The largest component of the cost of each transaction usually are the Interchange Fees paid to the cardholder’s bank to cover their costs, and can range from 0.3% to over 2.5% of the transaction value.
Factors that impact the final Interchange Fee include whether the card is debit or credit, consumer or corporate, the country of issuance, and the country where the transaction occurred. As a result, interchange fees will vary from transaction to transaction.
A card scheme is a payments network that uses debit or credit cards to process payments, with the purpose of managing payment transactions. Banks and financial institutions provide such a network and charge a Scheme Fee, which is paid by businesses using the network to process transactions. For example, Visa and Mastercard are both providers of card schemes with corresponding Scheme Fees.
Scheme Fees are often subject to changes. For example, in 2015 the EU capped interchange fees to 0.30% (credit cards) and 0.20% (debit cards), prompting Visa and Mastercard to look for other ways to bring in more money.
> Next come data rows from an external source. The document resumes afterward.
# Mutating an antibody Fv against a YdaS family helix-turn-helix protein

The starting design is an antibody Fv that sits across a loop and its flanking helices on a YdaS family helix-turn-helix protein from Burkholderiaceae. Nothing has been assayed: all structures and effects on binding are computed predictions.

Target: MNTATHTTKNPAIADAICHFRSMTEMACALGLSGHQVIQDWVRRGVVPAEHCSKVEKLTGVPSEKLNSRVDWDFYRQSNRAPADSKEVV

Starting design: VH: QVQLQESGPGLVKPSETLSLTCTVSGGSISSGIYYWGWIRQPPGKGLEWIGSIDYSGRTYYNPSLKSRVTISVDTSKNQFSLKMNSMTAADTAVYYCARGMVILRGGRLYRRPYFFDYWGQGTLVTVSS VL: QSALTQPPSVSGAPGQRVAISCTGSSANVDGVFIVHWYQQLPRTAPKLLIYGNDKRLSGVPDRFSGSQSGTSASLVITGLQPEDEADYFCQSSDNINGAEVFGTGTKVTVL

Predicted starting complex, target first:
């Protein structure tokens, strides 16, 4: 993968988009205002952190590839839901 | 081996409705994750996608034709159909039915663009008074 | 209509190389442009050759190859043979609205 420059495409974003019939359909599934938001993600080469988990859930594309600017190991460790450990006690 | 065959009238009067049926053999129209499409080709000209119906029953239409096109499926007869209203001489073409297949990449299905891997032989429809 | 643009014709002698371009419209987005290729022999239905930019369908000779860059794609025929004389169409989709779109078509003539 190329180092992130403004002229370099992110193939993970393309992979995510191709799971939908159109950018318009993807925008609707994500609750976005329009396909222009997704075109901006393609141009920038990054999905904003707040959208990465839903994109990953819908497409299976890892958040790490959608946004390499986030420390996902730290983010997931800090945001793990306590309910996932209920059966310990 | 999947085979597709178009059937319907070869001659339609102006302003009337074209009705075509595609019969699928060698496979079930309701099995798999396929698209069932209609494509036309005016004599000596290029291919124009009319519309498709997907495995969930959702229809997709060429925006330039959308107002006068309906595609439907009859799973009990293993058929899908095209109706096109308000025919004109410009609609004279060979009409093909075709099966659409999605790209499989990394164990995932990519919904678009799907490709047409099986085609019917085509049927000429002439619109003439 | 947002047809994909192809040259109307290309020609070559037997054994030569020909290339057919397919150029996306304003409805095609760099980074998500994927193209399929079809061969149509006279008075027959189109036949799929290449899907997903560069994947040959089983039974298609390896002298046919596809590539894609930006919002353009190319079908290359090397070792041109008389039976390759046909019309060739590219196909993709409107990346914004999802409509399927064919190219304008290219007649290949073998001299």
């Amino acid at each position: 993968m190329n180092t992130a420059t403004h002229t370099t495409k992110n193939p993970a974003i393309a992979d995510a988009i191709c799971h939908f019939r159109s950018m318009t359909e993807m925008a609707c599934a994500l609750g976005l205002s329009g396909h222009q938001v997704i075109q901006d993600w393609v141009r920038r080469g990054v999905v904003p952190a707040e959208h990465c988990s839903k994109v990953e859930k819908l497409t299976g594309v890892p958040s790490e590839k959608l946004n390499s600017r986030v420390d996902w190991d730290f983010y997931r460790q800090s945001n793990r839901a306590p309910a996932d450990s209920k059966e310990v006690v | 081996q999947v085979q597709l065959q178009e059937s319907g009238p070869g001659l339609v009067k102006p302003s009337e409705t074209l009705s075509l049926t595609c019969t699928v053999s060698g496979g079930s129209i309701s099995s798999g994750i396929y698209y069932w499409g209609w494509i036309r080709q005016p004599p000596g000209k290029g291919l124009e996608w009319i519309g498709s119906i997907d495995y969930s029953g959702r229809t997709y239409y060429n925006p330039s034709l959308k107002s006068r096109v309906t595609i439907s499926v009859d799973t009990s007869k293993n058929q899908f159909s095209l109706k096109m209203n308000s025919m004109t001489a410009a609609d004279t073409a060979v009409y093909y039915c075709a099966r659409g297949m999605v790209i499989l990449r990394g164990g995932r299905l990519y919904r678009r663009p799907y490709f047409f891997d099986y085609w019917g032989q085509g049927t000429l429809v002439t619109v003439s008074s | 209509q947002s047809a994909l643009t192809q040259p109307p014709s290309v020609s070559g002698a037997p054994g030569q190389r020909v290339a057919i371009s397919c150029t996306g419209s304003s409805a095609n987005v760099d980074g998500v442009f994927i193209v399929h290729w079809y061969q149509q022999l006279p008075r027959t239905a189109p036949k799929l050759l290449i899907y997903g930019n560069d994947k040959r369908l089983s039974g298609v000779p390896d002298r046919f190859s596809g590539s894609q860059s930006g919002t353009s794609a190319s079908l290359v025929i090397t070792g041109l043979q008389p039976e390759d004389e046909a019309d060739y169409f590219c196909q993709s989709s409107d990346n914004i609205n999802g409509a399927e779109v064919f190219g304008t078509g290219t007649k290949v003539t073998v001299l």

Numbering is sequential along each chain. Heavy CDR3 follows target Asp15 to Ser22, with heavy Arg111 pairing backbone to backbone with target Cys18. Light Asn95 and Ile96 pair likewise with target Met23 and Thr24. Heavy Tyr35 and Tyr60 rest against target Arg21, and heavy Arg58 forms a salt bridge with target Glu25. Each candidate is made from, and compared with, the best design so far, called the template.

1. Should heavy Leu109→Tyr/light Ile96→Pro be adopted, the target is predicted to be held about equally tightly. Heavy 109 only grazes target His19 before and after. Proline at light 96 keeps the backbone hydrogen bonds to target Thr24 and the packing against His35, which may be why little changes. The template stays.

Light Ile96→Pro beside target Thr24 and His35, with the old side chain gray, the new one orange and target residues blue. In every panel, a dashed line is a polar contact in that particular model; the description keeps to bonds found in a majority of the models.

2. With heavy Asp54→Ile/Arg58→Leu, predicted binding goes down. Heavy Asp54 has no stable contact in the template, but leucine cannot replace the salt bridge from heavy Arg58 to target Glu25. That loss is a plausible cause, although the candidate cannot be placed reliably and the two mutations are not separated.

This resulted in a considerable raise in scheme fees, causing payment providers with blend pricing to raise their prices as well.
Here, we compare two pricing methods: Blend Pricing and Interchange++ Pricing
With Blend Pricing, you are charged the same cost regardless of the payment method. Blend pricing is the most easy-to-understand pricing method, and consists of a flat fee (ie. 1.95% on every transaction) that is applied to every transaction regardless of which card is used, or from which bank, or where. While straightforward, a blend price needs to cover a broad spectrum of cards and their corresponding fees, and allows the payment service provider to pocket a larger markup on most transactions. As a result, you might save on the transactions where particularly expensive cards are used (e.g. a commercial credit card from a different region) but for most transactions (e.g. a domestic debit card) you end up paying a higher fee, with the payment service provider keeping the difference. All in all, this makes Blend Pricing the more expensive pricing method.
A more transparent and fairer pricing structure, where the merchant pays the applicable transaction costs directly, is Interchange++ Pricing. Depending on transaction characteristics, the final interchange fee varies per transaction.
While Interchange++ Pricing is affected by card schemes to a certain extent, the final value of the interchange fee a business has to pay depends on a variety of factors and as a result changes from transaction to transaction. It is for this reason that businesses benefit from Interchange++ pricing - on each transaction they pay the cost corresponding to these factors, instead of a flat percentage covering the fees, and then some.
Which pricing method does Tebi use?
Part of our mission is to bring the pricing typically only available to large enterprises to small and medium sized businesses in a transparent way. To that end, we’ve deliberately chosen to offer Interchange++ pricing to our merchants instead of Blend pricing.